To garner support, the nonprofit meets Raleighites in all kinds of places. In July, 85 gathered at HQ Raleigh, a coworking space by day, for a thoughtful six-course dinner presented by The Blind Pig. The Asheville-based nonprofit teams with regional chefs to put together thematic suppers that raise money for a local cause. The July dinner was inspired by Hemingway’s The Old Man and the Sea; each course was inspired by a line in the novel and featured sustainable North Carolina seafood. Blind Pig husband-and-wife team Mike and Darlene Moore had already developed the dinner’s theme when Sabornie reached out about partnering. The timing was kismet: What better beneficiary for a sustainable seafood meal, they decided, than an organization called Project CATCH?
As guests seated themselves and poured the drinks they’d brought with them, Project CATCH board members, including Farmer and Sabornie, mingled with purpose. “It’s all about connections tonight,” Sabornie said. “If we meet just one new person willing to help, then this evening was worth it.”

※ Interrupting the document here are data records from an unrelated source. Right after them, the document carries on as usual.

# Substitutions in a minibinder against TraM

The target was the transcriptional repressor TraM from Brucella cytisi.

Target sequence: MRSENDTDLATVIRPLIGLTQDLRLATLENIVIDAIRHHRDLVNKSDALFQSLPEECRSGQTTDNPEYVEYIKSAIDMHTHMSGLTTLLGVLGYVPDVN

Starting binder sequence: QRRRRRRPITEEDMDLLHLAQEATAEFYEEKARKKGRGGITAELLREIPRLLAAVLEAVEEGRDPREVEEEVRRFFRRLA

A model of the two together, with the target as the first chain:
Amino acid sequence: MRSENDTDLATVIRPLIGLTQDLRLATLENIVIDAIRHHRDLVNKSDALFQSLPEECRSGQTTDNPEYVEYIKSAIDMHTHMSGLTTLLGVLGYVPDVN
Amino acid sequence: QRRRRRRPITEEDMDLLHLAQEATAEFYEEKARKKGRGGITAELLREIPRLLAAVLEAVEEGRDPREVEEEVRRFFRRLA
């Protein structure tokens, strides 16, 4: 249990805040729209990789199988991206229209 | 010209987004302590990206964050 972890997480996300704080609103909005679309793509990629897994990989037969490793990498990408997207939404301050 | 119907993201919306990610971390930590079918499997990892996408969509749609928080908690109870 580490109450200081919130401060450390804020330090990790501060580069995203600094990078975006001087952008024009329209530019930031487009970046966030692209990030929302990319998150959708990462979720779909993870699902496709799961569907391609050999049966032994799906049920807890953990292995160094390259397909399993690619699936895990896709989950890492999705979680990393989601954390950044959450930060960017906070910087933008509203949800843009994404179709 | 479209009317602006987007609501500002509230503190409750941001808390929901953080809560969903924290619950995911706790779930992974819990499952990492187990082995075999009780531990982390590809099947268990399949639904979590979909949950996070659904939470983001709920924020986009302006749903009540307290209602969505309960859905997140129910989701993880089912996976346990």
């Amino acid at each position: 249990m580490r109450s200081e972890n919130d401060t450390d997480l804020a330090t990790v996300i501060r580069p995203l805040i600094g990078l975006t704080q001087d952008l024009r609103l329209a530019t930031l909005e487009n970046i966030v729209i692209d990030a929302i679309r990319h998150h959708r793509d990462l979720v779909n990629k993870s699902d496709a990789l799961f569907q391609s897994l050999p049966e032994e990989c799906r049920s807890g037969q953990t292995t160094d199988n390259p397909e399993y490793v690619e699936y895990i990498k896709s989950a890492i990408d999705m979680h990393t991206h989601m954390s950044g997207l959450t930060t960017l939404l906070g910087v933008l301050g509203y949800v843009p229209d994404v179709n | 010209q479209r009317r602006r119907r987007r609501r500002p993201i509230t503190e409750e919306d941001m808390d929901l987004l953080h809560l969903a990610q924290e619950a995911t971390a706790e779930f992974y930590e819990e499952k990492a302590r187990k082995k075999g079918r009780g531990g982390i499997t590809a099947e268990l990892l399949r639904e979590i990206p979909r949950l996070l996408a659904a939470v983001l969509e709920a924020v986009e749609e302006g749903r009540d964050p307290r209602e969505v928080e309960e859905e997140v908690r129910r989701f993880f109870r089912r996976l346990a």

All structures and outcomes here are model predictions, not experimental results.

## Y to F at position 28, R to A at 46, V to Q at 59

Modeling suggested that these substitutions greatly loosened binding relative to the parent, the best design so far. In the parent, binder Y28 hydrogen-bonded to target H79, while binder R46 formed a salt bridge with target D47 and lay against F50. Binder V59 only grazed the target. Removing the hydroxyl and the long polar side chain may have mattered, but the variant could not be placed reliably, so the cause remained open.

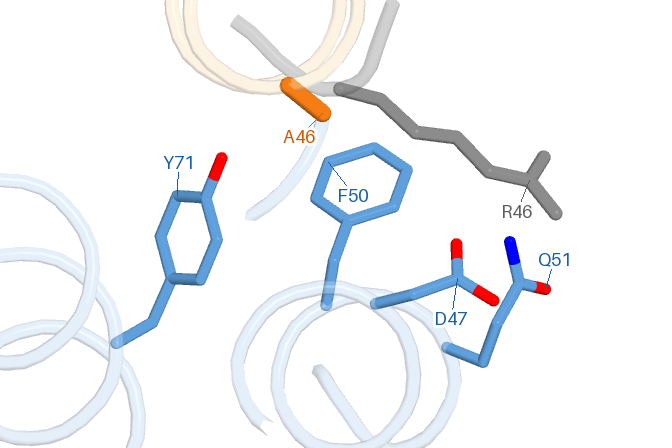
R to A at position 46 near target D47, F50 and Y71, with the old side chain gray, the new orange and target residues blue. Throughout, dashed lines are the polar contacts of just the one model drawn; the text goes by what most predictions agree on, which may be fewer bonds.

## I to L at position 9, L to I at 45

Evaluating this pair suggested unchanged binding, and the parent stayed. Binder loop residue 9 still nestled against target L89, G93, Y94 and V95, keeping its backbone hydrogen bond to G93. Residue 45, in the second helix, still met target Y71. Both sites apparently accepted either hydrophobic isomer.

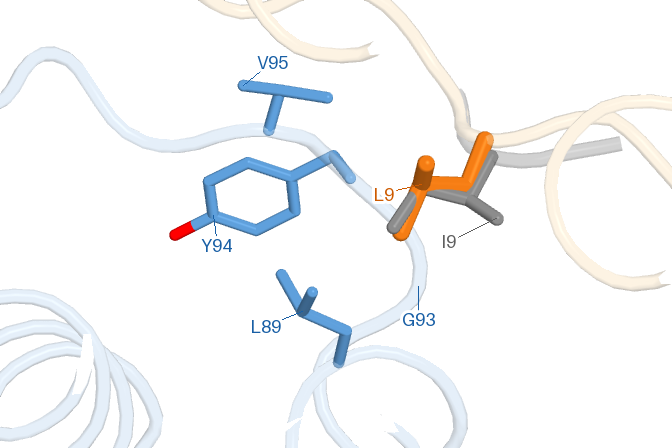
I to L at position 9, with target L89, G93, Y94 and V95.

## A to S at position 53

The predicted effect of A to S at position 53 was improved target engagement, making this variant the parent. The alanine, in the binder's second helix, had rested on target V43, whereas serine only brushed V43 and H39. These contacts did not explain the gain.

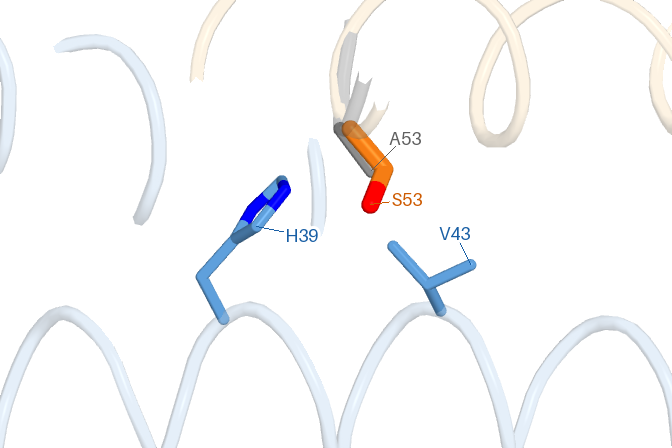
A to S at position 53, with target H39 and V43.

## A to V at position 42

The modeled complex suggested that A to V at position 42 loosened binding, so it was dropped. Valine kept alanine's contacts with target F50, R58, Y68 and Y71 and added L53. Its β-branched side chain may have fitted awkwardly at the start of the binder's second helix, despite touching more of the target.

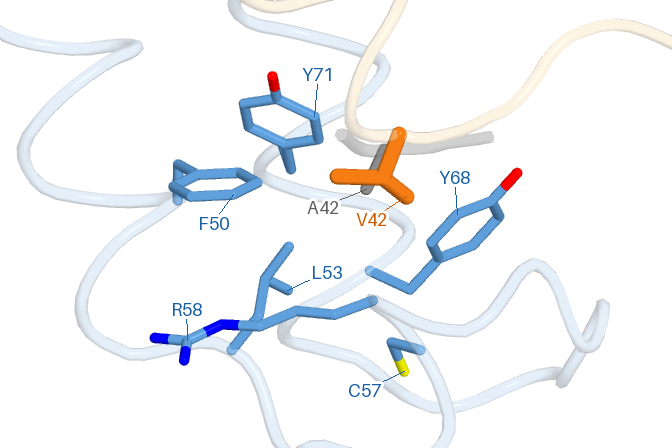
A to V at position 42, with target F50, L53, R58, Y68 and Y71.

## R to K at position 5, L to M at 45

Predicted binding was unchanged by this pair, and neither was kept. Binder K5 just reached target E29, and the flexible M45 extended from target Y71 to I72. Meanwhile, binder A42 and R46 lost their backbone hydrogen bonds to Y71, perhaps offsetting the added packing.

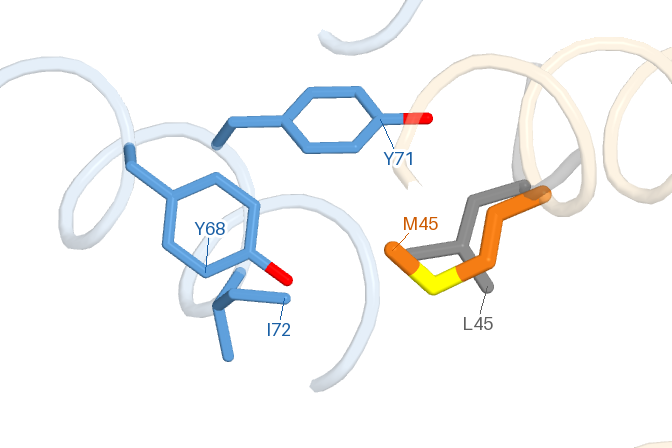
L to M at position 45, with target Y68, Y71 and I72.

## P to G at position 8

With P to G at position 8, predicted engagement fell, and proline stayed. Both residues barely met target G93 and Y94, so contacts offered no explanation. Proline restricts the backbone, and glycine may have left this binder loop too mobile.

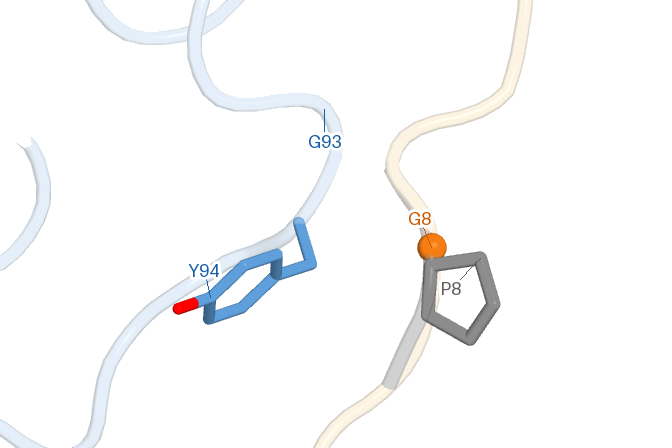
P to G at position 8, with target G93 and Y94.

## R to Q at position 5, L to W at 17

Eight years since inception, Project CATCH is determined to keep spreading the word and expanding its work. “There are 5,000 homeless children in Wake County. That’s one per classroom,” Sabornie says. She says the more work coordinator Jennifer Tisdale and outreach case manager Taylor Ward do, the more need they discover. “We need another full-time child case manager. We need to raise $100,000 by the end of September.”
Events like The Blind Pig supper club are an important start. Next up: Farmer’s art exhibition, slated for next year. She hopes the show will continue to expand preconceptions of how it looks to spread awareness.
Project CATCH’s work is endless, but the team is tireless. “We know we can raise awareness,” Farmer says. “How often are your heartstrings pulled, and then you get busy and life goes on and all of the sudden it’s days or weeks later? We want to do more. We want to continue to provide ways for people to act and to support.”